Le fil est insignifiant, il est dérisoire
il est la trame, le réseau, le chemin, une épopée
il est le dessin originel
le fil s’entortille sur lui-même
il est parfois tordu, emmêlé, coupé net, délié,
comme parfois les traits
Le fil coupe, divise
il est l’épaisseur en moins, c’est mon maître étalon.

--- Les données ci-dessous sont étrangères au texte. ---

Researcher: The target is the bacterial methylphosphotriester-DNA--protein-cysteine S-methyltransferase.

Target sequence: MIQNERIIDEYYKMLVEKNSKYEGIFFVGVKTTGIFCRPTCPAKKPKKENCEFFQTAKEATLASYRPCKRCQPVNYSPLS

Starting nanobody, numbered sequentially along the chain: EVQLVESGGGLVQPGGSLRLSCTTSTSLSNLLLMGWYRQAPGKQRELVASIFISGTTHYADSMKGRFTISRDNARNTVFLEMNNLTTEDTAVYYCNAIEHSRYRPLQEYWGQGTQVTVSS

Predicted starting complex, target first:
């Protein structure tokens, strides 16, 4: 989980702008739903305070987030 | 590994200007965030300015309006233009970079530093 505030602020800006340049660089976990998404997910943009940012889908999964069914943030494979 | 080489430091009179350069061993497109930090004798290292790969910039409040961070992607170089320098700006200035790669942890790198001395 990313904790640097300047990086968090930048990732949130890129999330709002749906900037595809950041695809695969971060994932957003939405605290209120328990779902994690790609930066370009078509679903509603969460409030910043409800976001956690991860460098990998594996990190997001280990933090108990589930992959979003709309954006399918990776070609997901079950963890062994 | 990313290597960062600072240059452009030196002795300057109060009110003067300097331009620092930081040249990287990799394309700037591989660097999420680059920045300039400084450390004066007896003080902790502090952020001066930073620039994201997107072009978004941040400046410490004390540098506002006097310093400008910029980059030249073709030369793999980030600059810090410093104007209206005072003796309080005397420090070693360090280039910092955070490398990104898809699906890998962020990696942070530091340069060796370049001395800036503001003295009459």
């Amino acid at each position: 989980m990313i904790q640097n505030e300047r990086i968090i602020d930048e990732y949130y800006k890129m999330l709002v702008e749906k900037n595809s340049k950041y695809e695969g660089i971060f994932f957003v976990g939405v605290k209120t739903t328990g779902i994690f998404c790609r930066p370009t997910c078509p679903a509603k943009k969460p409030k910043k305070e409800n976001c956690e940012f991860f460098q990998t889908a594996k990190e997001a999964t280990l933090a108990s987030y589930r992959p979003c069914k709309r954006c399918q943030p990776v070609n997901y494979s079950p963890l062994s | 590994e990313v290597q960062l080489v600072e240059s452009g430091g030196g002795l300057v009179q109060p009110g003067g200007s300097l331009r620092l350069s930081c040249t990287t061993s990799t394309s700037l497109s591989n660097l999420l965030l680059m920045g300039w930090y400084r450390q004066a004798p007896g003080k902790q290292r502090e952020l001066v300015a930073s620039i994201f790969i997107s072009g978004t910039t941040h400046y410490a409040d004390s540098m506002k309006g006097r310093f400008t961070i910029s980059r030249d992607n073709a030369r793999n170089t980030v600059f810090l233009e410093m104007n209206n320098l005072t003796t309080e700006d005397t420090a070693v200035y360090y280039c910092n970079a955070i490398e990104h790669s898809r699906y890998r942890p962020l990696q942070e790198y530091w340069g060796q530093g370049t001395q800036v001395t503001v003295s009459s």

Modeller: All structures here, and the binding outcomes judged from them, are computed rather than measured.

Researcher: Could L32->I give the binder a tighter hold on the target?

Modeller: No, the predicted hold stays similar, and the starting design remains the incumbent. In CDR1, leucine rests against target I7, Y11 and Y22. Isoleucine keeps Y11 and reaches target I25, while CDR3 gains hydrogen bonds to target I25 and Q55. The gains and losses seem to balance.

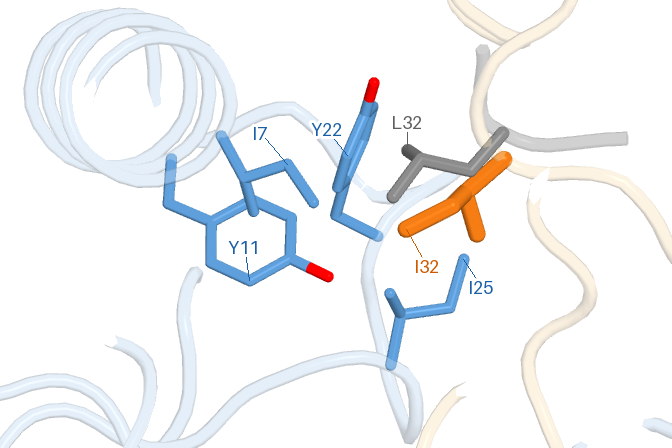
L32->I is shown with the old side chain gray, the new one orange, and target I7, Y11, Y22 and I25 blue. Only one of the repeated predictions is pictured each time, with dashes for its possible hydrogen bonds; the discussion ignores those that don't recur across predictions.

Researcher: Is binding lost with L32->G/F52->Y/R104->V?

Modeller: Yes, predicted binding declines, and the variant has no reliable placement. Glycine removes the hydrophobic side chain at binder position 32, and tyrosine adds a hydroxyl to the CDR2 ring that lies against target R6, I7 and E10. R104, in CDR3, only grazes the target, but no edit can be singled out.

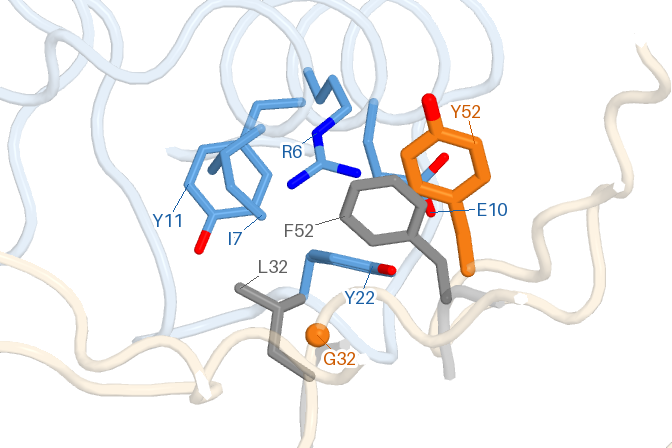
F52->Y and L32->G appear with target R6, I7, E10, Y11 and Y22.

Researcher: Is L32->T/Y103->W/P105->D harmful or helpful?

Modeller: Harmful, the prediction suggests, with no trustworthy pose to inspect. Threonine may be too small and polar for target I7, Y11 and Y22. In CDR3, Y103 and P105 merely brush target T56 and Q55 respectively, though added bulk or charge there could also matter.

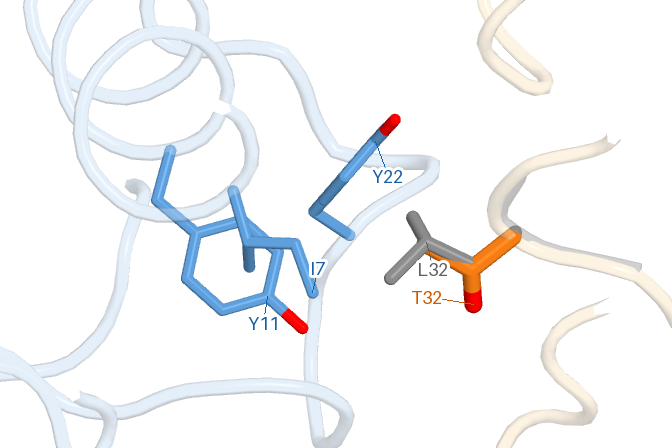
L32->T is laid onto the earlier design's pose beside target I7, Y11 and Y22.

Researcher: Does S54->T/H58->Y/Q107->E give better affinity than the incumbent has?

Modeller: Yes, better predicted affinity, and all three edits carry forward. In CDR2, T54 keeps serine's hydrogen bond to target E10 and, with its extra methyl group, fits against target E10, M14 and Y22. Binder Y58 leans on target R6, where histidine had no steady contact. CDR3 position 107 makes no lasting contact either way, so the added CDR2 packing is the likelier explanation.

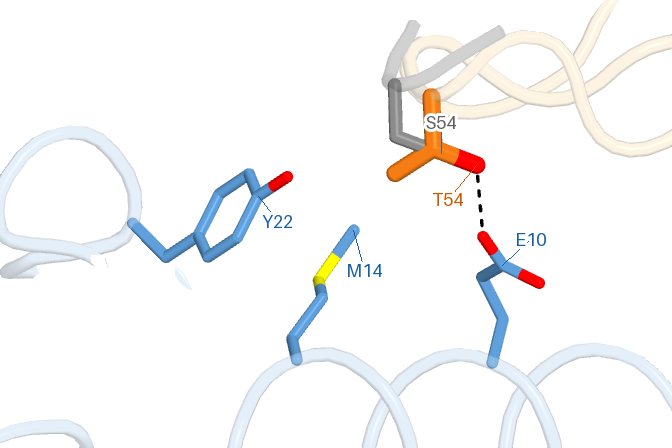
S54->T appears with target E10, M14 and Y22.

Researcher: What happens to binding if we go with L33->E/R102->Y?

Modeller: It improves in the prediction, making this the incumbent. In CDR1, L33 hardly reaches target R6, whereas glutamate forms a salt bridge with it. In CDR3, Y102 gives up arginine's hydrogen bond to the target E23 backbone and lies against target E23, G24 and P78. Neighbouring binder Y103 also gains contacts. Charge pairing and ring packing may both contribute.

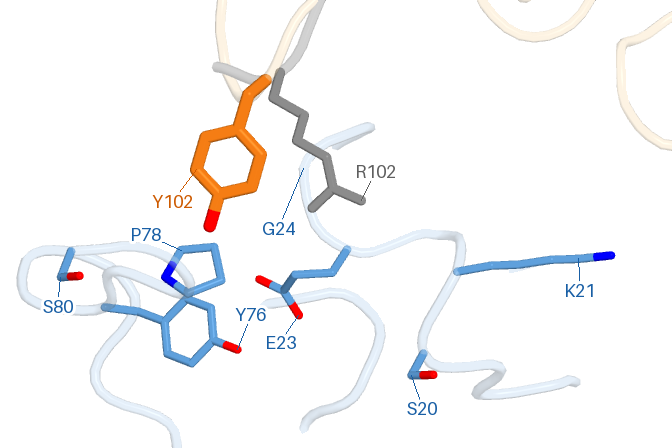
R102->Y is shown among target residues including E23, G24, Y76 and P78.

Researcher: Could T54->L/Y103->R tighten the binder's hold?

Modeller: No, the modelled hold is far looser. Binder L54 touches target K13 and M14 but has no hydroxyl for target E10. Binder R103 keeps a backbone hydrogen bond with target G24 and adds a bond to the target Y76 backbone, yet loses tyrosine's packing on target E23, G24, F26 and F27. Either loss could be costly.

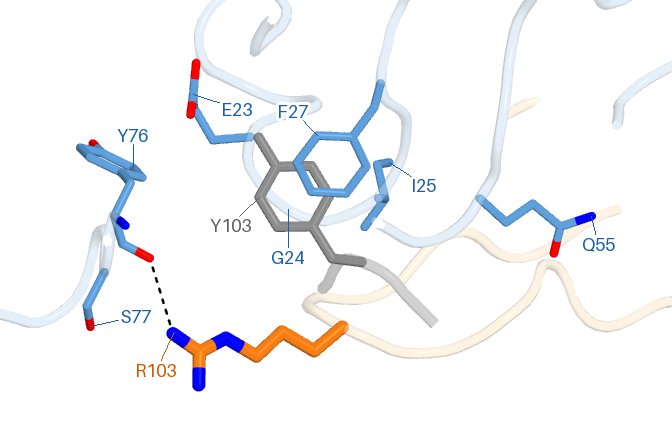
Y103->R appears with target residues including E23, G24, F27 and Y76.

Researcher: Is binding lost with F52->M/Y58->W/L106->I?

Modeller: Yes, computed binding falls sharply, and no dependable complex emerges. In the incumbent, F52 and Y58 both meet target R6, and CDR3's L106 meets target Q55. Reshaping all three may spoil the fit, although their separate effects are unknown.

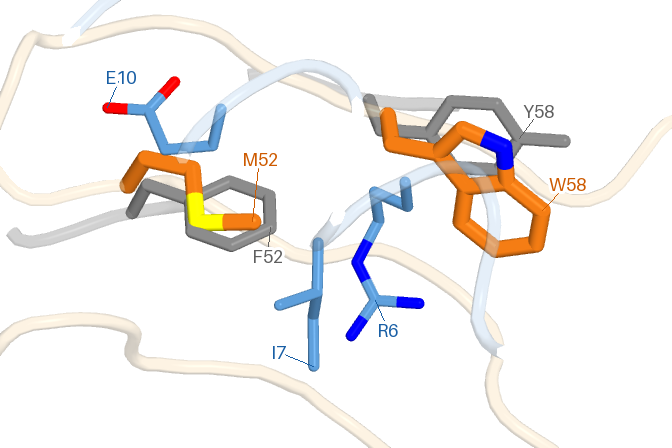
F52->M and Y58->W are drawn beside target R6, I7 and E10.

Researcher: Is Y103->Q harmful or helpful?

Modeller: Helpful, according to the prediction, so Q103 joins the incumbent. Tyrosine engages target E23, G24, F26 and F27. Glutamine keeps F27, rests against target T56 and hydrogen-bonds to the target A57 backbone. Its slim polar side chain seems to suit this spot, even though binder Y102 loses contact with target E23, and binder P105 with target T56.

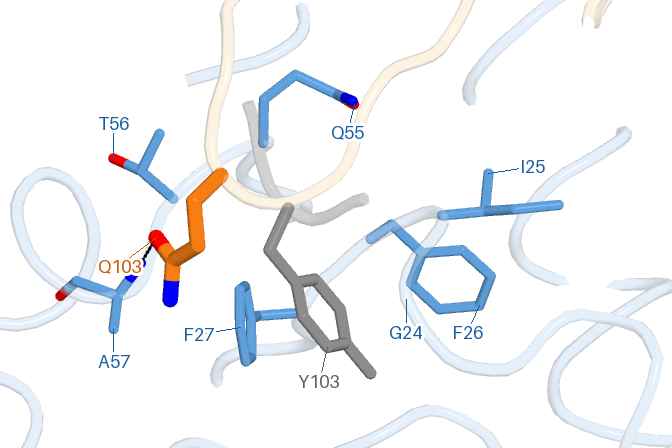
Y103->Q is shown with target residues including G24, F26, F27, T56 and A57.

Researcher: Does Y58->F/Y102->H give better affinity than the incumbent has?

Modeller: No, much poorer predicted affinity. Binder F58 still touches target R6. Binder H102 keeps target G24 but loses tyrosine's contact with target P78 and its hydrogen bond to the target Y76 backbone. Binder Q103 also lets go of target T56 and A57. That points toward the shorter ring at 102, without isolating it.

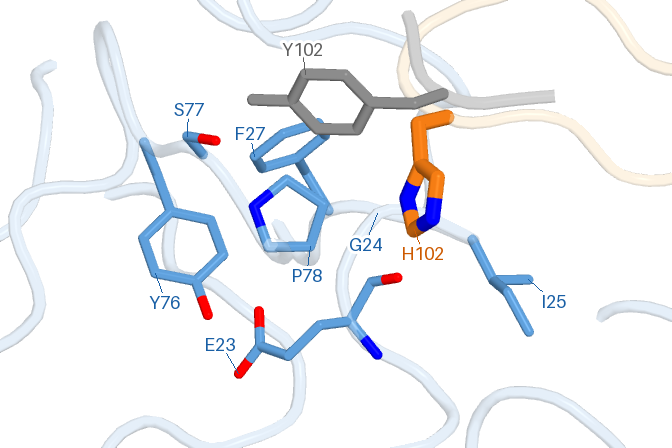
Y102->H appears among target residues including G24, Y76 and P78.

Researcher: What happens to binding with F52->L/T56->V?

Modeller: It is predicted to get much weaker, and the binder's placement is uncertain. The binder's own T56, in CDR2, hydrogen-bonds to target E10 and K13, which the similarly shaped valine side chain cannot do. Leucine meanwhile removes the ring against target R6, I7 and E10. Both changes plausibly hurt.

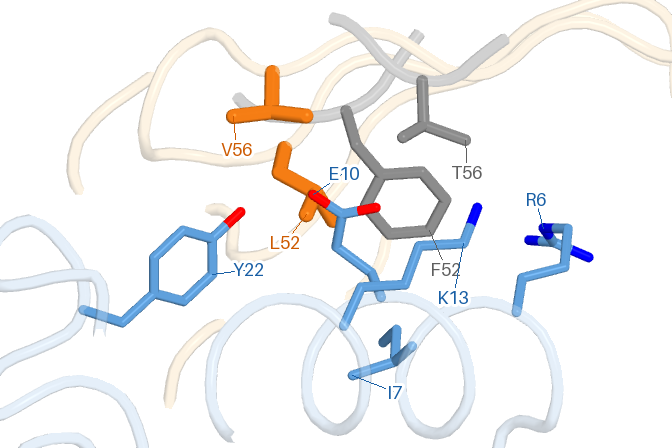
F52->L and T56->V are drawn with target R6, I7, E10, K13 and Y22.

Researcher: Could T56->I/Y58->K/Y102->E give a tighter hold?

Le fil est intime, il est à moi seul.
S’en approcher c’est l’obstruer.
Le fil sépare de la gauche
il distingue et m’oriente
c’est mon lieu
mon ordonnée, ma latitude
je l’installe vertical.
Mon bâton de sourcier.
L’empreinte de fil, l’oued de la peinture
Les Complices sont des signes découpés dans un drap léger, parcourus par une empreinte de fil sur leur partie supérieure, ce sont des signes archaïques, une ombre portée apparaît parfois qui les double. Soit un Y renversé dont le corps central étire un ruban de toile noire marqué de l’empreinte blanche d’un fil. Cette empreinte simple ou double, présente parfois des nœuds, des boucles. Deux jambes dégagées dans le droit fil du ruban le prolongent. La tension provient des extrémités épinglées ; une épingle au sommet, deux à la base. Sur un mur blanc le fil est invisible, lorsqu’il est surligné de noir il apparaît. L’ombre dégagée par le mur blanc est aussi nette que le fil. Je questionne la peinture en la disséquant. Le tissu est pour moi un socle originel. Je dépiaute, découpe, écarte, je démantèle. Certaines de mes œuvres sont constituées d’un seul et unique fil épinglé. Le fil est constitutif de la toile, il est l’irréductible support de la peinture. Penser la peinture à partir de ce support zéro. Dépiauter une pièce de tissu jusqu’au fil et tendre ce fil au mur.